§ Records drawn from a dataset
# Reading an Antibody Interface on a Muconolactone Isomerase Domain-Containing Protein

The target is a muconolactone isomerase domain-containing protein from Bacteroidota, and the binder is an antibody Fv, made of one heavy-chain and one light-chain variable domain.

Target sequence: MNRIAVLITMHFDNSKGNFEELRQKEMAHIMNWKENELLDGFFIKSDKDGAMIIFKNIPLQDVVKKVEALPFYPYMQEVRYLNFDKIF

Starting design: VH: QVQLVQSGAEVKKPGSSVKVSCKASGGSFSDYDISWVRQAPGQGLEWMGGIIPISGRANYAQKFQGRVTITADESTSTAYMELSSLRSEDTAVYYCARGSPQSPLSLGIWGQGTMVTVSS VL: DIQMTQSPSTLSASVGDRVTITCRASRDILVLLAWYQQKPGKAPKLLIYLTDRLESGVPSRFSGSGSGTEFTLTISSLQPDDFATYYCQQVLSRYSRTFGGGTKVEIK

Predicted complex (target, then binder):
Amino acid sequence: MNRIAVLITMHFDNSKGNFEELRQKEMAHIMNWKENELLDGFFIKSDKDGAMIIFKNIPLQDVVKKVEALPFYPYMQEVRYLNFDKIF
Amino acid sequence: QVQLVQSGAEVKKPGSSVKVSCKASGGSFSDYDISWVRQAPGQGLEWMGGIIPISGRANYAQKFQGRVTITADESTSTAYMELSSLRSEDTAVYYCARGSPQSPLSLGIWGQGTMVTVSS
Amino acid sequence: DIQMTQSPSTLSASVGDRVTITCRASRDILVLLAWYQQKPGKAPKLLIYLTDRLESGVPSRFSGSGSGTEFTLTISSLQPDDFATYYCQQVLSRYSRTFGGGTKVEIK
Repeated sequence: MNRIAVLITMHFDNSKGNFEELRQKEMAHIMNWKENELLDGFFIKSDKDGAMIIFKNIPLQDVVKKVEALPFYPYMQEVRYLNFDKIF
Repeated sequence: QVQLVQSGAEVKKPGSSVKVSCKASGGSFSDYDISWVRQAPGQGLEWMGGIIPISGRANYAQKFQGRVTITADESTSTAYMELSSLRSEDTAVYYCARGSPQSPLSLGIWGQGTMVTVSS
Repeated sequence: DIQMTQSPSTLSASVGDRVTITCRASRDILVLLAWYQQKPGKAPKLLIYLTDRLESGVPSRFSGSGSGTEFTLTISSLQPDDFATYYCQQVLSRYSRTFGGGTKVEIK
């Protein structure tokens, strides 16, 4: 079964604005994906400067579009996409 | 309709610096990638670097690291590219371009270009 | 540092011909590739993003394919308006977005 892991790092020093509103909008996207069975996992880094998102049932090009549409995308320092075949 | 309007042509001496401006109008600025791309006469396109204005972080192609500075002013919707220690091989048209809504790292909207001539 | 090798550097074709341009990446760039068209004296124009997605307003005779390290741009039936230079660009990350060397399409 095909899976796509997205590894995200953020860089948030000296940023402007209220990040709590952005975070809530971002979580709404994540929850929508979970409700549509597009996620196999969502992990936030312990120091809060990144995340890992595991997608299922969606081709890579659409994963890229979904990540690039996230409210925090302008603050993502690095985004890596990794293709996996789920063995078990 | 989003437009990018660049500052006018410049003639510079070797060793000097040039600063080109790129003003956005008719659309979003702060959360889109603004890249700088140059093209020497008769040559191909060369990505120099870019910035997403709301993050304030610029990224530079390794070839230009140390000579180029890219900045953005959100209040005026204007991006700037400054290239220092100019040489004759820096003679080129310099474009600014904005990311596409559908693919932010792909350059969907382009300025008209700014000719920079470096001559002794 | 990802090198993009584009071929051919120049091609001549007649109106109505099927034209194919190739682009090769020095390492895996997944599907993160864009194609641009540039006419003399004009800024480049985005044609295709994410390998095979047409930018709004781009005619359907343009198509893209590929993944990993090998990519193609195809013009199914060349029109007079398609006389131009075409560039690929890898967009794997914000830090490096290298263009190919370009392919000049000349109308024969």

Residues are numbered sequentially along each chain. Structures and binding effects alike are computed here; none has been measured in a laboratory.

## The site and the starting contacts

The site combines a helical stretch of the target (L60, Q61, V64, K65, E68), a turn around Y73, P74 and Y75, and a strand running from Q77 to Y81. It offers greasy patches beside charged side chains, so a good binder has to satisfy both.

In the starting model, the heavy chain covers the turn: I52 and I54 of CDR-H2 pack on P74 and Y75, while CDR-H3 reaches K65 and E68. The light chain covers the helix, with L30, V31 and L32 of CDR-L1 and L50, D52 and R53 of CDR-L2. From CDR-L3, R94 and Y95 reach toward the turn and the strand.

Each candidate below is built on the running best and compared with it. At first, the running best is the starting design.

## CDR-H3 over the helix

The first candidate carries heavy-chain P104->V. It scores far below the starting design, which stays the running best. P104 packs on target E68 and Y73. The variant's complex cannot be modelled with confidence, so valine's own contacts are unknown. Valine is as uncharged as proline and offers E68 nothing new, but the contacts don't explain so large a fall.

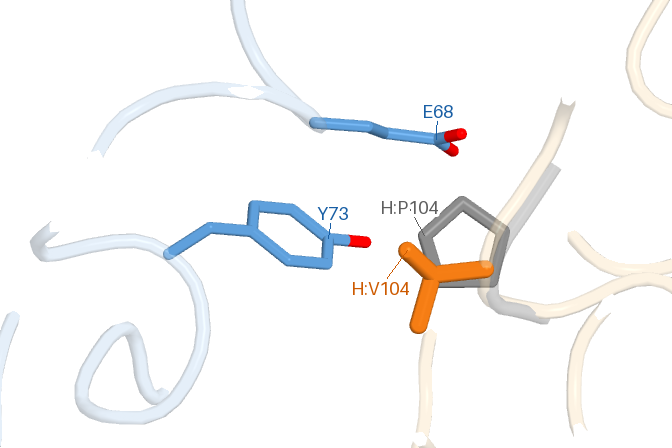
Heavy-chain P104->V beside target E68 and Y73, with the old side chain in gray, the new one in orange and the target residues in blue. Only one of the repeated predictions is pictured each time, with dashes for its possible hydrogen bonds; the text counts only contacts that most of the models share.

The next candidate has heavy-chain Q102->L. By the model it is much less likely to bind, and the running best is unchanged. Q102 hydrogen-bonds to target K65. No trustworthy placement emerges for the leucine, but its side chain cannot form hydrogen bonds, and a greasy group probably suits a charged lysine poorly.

§ Exercise details
Could the data above be reproduced exactly, with the pictures left out?

§ Answer space
# Reading an Antibody Interface on a Muconolactone Isomerase Domain-Containing Protein

The target is a muconolactone isomerase domain-containing protein from Bacteroidota, and the binder is an antibody Fv, made of one heavy-chain and one light-chain variable domain.

Target sequence: MNRIAVLITMHFDNSKGNFEELRQKEMAHIMNWKENELLDGFFIKSDKDGAMIIFKNIPLQDVVKKVEALPFYPYMQEVRYLNFDKIF

Starting design: VH: QVQLVQSGAEVKKPGSSVKVSCKASGGSFSDYDISWVRQAPGQGLEWMGGIIPISGRANYAQKFQGRVTITADESTSTAYMELSSLRSEDTAVYYCARGSPQSPLSLGIWGQGTMVTVSS VL: DIQMTQSPSTLSASVGDRVTITCRASRDILVLLAWYQQKPGKAPKLLIYLTDRLESGVPSRFSGSGSGTEFTLTISSLQPDDFATYYCQQVLSRYSRTFGGGTKVEIK

Predicted complex (target, then binder):
Amino acid sequence: MNRIAVLITMHFDNSKGNFEELRQKEMAHIMNWKENELLDGFFIKSDKDGAMIIFKNIPLQDVVKKVEALPFYPYMQEVRYLNFDKIF
Amino acid sequence: QVQLVQSGAEVKKPGSSVKVSCKASGGSFSDYDISWVRQAPGQGLEWMGGIIPISGRANYAQKFQGRVTITADESTSTAYMELSSLRSEDTAVYYCARGSPQSPLSLGIWGQGTMVTVSS
Amino acid sequence: DIQMTQSPSTLSASVGDRVTITCRASRDILVLLAWYQQKPGKAPKLLIYLTDRLESGVPSRFSGSGSGTEFTLTISSLQPDDFATYYCQQVLSRYSRTFGGGTKVEIK
Repeated sequence: MNRIAVLITMHFDNSKGNFEELRQKEMAHIMNWKENELLDGFFIKSDKDGAMIIFKNIPLQDVVKKVEALPFYPYMQEVRYLNFDKIF
Repeated sequence: QVQLVQSGAEVKKPGSSVKVSCKASGGSFSDYDISWVRQAPGQGLEWMGGIIPISGRANYAQKFQGRVTITADESTSTAYMELSSLRSEDTAVYYCARGSPQSPLSLGIWGQGTMVTVSS
Repeated sequence: DIQMTQSPSTLSASVGDRVTITCRASRDILVLLAWYQQKPGKAPKLLIYLTDRLESGVPSRFSGSGSGTEFTLTISSLQPDDFATYYCQQVLSRYSRTFGGGTKVEIK
């Protein structure tokens, strides 16, 4: 079964604005994906400067579009996409 | 309709610096990638670097690291590219371009270009 | 540092011909590739993003394919308006977005 892991790092020093509103909008996207069975996992880094998102049932090009549409995308320092075949 | 309007042509001496401006109008600025791309006469396109204005972080192609500075002013919707220690091989048209809504790292909207001539 | 090798550097074709341009990446760039068209004296124009997605307003005779390290741009039936230079660009990350060397399409 095909899976796509997205590894995200953020860089948030000296940023402007209220990040709590952005975070809530971002979580709404994540929850929508979970409700549509597009996620196999969502992990936030312990120091809060990144995340890992595991997608299922969606081709890579659409994963890229979904990540690039996230409210925090302008603050993502690095985004890596990794293709996996789920063995078990 | 989003437009990018660049500052006018410049003639510079070797060793000097040039600063080109790129003003956005008719659309979003702060959360889109603004890249700088140059093209020497008769040559191909060369990505120099870019910035997403709301993050304030610029990224530079390794070839230009140390000579180029890219900045953005959100209040005026204007991006700037400054290239220092100019040489004759820096003679080129310099474009600014904005990311596409559908693919932010792909350059969907382009300025008209700014000719920079470096001559002794 | 990802090198993009584009071929051919120049091609001549007649109106109505099927034209194919190739682009090769020095390492895996997944599907993160864009194609641009540039006419003399004009800024480049985005044609295709994410390998095979047409930018709004781009005619359907343009198509893209590929993944990993090998990519193609195809013009199914060349029109007079398609006389131009075409560039690929890898967009794997914000830090490096290298263009190919370009392919000049000349109308024969």

Residues are numbered sequentially along each chain. Structures and binding effects alike are computed here; none has been measured in a laboratory.

## The site and the starting contacts

The site combines a helical stretch of the target (L60, Q61, V64, K65, E68), a turn around Y73, P74 and Y75, and a strand running from Q77 to Y81. It offers greasy patches beside charged side chains, so a good binder has to satisfy both.

In the starting model, the heavy chain covers the turn: I52 and I54 of CDR-H2 pack on P74 and Y75, while CDR-H3 reaches K65 and E68. The light chain covers the helix, with L30, V31 and L32 of CDR-L1 and L50, D52 and R53 of CDR-L2. From CDR-L3, R94 and Y95 reach toward the turn and the strand.

Each candidate below is built on the running best and compared with it. At first, the running best is the starting design.

## CDR-H3 over the helix

The first candidate carries heavy-chain P104->V. It scores far below the starting design, which stays the running best. P104 packs on target E68 and Y73. The variant's complex cannot be modelled with confidence, so valine's own contacts are unknown. Valine is as uncharged as proline and offers E68 nothing new, but the contacts don't explain so large a fall.

Heavy-chain P104->V beside target E68 and Y73, with the old side chain in gray, the new one in orange and the target residues in blue. Only one of the repeated predictions is pictured each time, with dashes for its possible hydrogen bonds; the text counts only contacts that most of the models share.

The next candidate has heavy-chain Q102->L. By the model it is much less likely to bind, and the running best is unchanged. Q102 hydrogen-bonds to target K65. No trustworthy placement emerges for the leucine, but its side chain cannot form hydrogen bonds, and a greasy group probably suits a charged lysine poorly.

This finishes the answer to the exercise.